> Activity
Stop after the line containing "Numbering runs sequentially"; retype every line of the data before it exactly, starting from the first.
── Entries provided ──
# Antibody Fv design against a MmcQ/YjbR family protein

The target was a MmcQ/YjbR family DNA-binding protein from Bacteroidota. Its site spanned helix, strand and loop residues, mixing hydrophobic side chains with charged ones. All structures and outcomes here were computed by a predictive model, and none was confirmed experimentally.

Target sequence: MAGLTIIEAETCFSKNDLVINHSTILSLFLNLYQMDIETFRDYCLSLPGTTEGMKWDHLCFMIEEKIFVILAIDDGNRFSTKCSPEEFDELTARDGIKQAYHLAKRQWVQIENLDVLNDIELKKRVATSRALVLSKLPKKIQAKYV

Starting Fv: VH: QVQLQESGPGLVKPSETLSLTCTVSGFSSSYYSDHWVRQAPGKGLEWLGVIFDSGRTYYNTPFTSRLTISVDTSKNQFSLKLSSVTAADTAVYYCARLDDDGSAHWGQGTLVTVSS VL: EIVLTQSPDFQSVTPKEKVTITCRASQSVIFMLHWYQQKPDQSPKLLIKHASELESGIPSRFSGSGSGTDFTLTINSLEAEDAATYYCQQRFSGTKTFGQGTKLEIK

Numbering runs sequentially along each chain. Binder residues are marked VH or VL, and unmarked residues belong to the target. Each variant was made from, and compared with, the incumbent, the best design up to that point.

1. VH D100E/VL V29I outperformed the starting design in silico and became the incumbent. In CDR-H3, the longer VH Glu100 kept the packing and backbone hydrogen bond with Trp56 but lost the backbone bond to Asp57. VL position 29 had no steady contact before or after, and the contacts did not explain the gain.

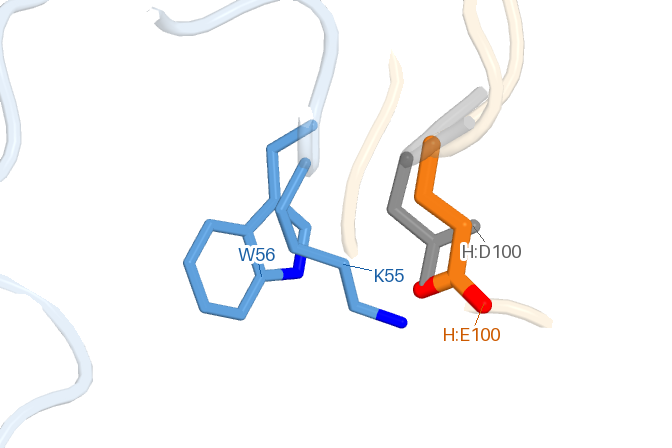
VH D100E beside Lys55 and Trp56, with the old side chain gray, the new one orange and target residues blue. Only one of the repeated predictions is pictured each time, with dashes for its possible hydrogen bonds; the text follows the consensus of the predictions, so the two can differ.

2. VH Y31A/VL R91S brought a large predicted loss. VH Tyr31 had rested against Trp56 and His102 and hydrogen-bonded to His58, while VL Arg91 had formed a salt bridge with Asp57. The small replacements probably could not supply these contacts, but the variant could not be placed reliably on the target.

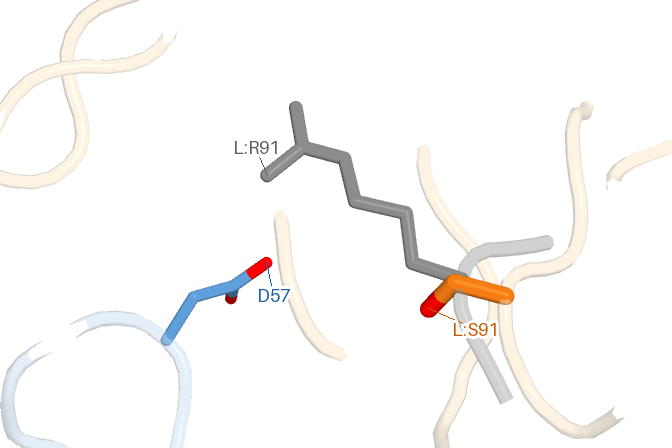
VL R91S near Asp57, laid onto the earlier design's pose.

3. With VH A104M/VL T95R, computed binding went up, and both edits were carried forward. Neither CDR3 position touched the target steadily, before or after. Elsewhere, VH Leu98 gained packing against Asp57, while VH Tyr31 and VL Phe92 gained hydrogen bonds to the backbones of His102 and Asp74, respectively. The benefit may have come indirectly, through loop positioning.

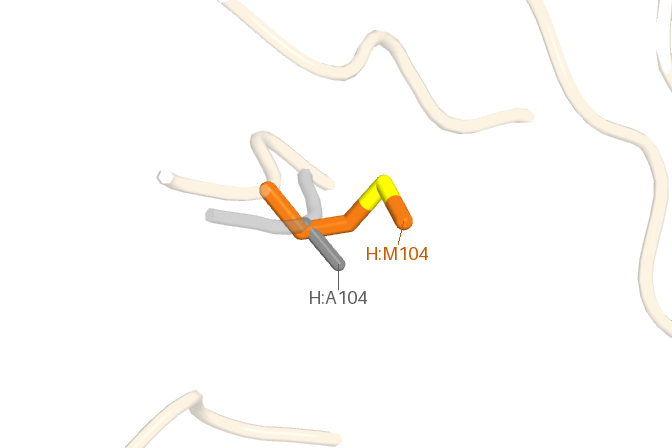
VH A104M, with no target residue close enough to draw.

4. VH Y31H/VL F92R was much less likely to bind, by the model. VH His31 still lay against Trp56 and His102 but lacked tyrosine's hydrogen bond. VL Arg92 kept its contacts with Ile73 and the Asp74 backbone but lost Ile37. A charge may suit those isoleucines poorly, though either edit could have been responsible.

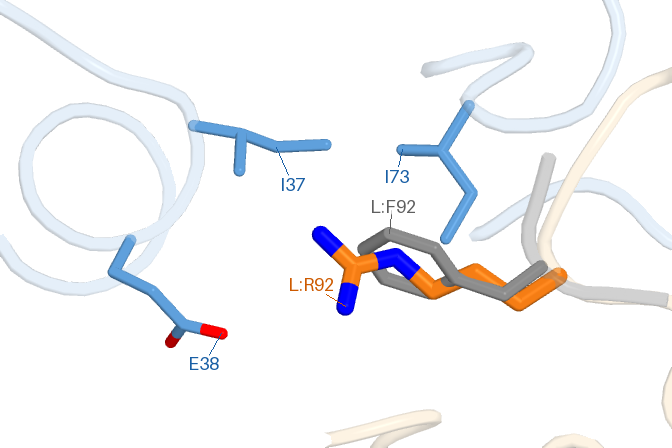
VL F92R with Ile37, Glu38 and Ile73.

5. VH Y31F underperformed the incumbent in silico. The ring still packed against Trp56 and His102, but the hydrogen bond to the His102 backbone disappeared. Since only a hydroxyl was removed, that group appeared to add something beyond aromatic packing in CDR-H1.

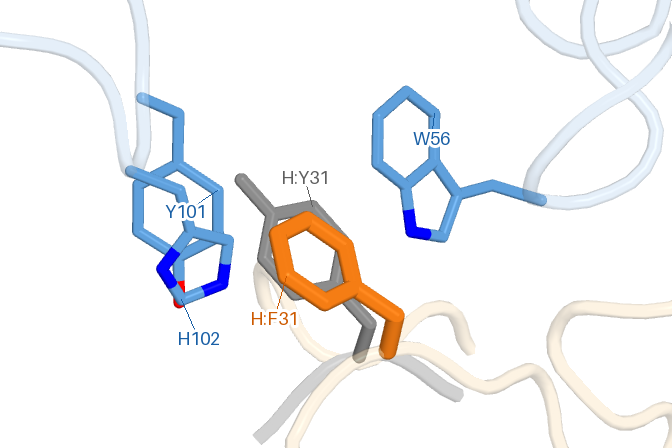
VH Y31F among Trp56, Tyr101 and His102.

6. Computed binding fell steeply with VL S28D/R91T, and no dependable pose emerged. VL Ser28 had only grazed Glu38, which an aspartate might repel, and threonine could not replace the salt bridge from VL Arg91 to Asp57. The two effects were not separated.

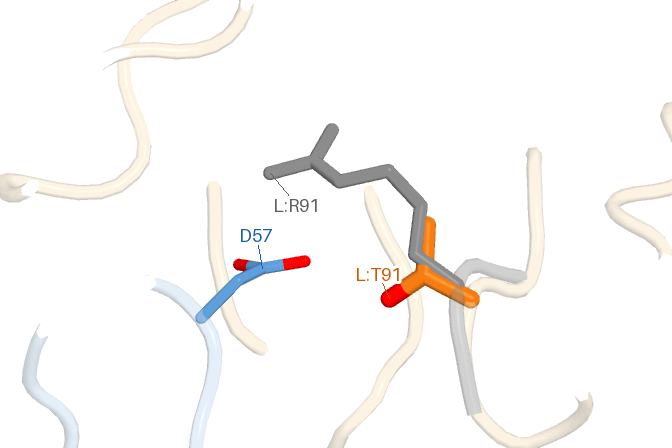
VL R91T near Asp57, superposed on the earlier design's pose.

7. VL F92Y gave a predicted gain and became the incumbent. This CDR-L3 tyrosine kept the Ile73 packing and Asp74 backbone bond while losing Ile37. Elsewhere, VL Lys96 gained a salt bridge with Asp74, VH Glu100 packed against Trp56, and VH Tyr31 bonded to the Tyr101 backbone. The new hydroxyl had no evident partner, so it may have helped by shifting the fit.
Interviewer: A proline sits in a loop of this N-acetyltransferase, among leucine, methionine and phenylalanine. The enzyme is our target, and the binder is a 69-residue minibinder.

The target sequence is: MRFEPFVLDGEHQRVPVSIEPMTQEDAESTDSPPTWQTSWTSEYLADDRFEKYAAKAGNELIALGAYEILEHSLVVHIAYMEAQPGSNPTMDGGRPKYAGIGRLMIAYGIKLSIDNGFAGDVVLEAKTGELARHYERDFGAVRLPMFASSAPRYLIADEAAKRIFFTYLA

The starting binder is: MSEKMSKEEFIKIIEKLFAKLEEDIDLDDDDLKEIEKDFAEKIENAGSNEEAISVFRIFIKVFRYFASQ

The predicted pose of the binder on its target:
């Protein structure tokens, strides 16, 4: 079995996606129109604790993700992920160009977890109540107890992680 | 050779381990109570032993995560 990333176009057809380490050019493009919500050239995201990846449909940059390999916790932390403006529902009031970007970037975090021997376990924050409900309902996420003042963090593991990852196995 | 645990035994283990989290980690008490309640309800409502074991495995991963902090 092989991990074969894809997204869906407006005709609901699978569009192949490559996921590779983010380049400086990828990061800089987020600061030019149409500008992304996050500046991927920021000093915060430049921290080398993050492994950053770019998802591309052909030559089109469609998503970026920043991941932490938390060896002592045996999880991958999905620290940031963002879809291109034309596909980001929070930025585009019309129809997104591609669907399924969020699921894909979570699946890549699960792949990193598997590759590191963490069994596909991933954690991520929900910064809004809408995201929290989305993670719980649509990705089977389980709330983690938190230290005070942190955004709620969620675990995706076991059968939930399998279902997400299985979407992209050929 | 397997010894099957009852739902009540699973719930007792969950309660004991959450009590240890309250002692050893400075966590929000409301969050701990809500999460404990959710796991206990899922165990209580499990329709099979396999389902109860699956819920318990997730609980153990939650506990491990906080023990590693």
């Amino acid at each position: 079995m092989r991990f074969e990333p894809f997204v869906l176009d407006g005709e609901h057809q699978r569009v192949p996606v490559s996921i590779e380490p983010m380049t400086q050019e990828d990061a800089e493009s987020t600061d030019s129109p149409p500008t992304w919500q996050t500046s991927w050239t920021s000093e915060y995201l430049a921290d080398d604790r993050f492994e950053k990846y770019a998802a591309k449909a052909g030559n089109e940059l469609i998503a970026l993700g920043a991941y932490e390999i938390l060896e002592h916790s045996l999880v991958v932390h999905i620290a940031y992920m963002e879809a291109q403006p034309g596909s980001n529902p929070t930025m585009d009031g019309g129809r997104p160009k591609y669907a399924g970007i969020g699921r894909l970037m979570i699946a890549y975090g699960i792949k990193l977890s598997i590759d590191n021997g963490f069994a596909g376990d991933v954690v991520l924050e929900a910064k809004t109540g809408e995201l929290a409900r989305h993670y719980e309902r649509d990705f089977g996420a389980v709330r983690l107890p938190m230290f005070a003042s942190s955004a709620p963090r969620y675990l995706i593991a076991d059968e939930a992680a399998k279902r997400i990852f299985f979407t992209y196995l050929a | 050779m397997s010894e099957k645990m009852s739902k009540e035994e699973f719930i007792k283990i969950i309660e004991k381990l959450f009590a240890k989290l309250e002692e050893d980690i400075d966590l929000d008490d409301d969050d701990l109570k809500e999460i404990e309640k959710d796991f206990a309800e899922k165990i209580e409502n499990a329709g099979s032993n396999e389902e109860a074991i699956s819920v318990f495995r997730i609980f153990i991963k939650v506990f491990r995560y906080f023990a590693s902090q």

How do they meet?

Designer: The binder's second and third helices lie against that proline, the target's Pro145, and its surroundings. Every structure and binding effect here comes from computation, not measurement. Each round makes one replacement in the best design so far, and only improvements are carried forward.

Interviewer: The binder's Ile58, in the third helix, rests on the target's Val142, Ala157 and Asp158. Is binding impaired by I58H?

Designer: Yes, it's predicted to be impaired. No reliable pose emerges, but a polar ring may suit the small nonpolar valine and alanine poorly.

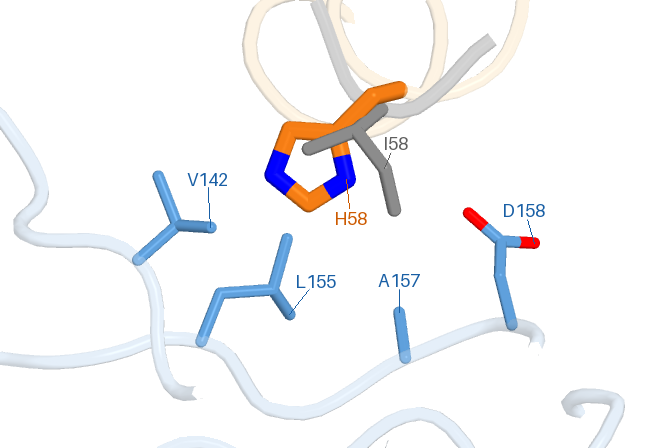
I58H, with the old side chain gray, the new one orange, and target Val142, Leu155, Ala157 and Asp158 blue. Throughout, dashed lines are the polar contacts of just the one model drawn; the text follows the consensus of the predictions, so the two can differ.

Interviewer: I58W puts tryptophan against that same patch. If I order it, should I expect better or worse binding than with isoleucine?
───
> Response
# Antibody Fv design against a MmcQ/YjbR family protein

The target was a MmcQ/YjbR family DNA-binding protein from Bacteroidota. Its site spanned helix, strand and loop residues, mixing hydrophobic side chains with charged ones. All structures and outcomes here were computed by a predictive model, and none was confirmed experimentally.

Target sequence: MAGLTIIEAETCFSKNDLVINHSTILSLFLNLYQMDIETFRDYCLSLPGTTEGMKWDHLCFMIEEKIFVILAIDDGNRFSTKCSPEEFDELTARDGIKQAYHLAKRQWVQIENLDVLNDIELKKRVATSRALVLSKLPKKIQAKYV

Starting Fv: VH: QVQLQESGPGLVKPSETLSLTCTVSGFSSSYYSDHWVRQAPGKGLEWLGVIFDSGRTYYNTPFTSRLTISVDTSKNQFSLKLSSVTAADTAVYYCARLDDDGSAHWGQGTLVTVSS VL: EIVLTQSPDFQSVTPKEKVTITCRASQSVIFMLHWYQQKPDQSPKLLIKHASELESGIPSRFSGSGSGTDFTLTINSLEAEDAATYYCQQRFSGTKTFGQGTKLEIK

Numbering runs sequentially along each chain. Binder residues are marked VH or VL, and unmarked residues belong to the target. Each variant was made from, and compared with, the incumbent, the best design up to that point.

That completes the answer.